*Exercise instructions*. Read the data, and whenever a line holds the word "earlier", report that line.

[Exercise material — start]

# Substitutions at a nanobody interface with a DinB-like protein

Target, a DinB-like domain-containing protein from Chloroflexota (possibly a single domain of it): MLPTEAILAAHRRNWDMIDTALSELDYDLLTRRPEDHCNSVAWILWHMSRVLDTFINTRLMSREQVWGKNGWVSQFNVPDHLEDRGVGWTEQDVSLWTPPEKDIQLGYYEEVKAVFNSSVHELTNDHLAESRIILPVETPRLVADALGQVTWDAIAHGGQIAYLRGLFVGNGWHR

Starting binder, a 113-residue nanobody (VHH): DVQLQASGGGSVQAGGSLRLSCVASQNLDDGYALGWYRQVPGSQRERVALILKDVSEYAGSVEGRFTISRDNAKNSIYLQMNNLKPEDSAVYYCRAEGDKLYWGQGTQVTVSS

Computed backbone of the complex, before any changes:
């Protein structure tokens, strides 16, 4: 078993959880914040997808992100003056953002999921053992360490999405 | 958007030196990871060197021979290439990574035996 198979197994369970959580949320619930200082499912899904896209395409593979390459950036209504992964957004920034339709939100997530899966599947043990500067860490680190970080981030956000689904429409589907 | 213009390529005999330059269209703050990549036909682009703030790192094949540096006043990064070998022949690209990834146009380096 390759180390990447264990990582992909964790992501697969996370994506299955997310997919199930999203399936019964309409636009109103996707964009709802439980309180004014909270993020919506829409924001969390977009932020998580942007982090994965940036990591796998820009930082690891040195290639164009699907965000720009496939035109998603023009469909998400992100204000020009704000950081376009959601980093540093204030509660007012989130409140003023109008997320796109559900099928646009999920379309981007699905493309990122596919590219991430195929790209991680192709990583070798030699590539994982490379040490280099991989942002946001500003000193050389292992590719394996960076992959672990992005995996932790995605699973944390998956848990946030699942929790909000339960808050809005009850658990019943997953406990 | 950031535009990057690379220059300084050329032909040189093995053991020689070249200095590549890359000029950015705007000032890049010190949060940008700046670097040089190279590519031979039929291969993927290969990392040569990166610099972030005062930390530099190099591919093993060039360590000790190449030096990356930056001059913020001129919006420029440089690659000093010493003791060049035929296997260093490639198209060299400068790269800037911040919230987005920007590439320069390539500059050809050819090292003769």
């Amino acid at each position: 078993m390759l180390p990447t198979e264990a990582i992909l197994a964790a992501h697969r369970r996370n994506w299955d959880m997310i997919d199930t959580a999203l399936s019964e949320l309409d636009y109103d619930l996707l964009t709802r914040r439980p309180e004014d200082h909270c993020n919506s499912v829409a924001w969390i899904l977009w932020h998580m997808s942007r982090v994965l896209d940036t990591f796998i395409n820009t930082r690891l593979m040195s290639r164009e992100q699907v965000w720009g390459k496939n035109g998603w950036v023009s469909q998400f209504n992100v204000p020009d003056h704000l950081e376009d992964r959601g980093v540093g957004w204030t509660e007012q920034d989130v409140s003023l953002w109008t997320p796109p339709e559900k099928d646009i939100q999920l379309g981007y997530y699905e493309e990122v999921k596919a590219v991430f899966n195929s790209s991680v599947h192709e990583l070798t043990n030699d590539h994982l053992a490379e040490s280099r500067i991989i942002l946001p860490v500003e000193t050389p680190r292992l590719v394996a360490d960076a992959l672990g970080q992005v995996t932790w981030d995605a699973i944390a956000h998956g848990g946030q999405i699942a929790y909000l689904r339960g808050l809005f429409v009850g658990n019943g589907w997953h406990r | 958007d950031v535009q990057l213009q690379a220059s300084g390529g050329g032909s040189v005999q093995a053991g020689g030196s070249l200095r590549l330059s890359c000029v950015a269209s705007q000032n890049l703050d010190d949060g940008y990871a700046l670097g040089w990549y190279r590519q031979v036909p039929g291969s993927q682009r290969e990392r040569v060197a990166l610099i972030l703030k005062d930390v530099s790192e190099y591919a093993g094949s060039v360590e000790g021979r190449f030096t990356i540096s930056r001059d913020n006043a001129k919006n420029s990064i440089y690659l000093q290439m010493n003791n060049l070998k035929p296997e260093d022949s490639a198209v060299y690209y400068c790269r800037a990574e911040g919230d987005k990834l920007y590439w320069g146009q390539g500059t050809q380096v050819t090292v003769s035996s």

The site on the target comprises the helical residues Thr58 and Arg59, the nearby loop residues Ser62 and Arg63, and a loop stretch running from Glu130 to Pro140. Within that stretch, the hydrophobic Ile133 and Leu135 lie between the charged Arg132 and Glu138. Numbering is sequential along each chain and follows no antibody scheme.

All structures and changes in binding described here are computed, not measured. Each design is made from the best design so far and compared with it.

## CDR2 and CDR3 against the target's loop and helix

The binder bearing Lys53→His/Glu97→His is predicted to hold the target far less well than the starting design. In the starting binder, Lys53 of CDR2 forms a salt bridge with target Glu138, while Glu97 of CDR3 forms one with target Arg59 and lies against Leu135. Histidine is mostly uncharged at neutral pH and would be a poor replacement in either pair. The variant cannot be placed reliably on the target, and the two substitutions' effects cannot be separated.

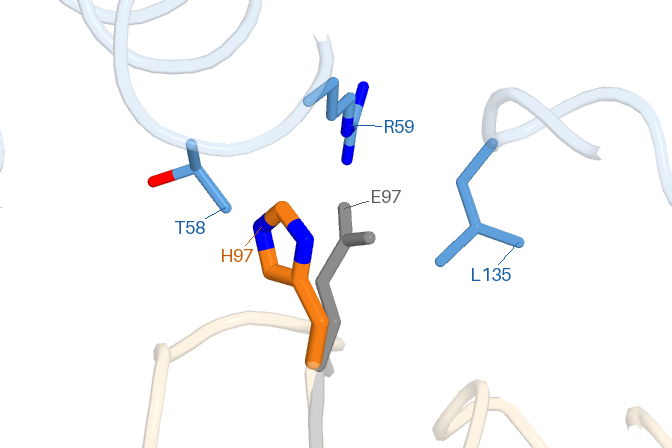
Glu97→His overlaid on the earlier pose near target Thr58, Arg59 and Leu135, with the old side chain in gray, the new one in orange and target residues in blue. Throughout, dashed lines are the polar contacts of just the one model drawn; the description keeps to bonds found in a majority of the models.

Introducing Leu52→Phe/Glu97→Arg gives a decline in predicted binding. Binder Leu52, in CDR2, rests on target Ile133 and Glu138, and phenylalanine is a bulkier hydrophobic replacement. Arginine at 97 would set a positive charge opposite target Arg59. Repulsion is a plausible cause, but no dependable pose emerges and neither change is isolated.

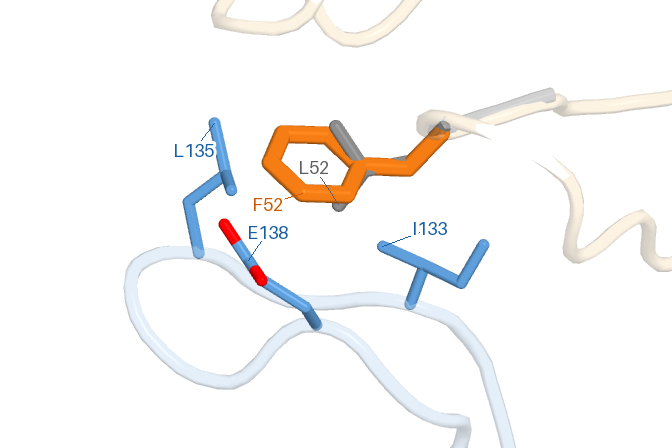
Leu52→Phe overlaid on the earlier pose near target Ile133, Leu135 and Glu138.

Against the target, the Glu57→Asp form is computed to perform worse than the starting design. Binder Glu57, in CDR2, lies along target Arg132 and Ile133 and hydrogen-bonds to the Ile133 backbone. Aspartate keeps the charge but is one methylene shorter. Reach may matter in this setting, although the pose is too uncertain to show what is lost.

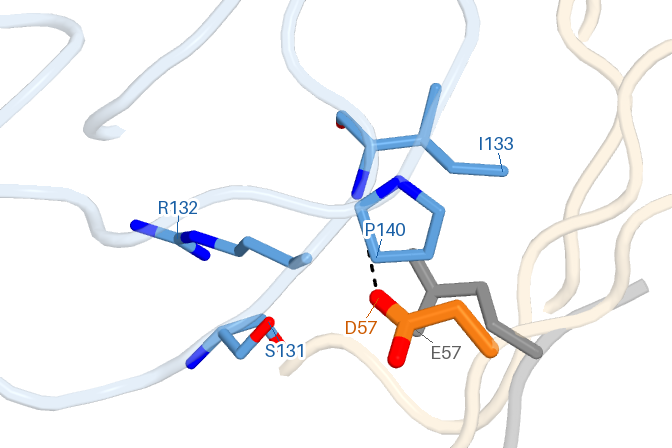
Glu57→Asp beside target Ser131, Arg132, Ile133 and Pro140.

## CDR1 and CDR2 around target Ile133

[Exercise material — finish]

*Written response*.
Glu97→His overlaid on the earlier pose near target Thr58, Arg59 and Leu135, with the old side chain in gray, the new one in orange and target residues in blue. Throughout, dashed lines are the polar contacts of just the one model drawn; the description keeps to bonds found in a majority of the models.
Leu52→Phe overlaid on the earlier pose near target Ile133, Leu135 and Glu138.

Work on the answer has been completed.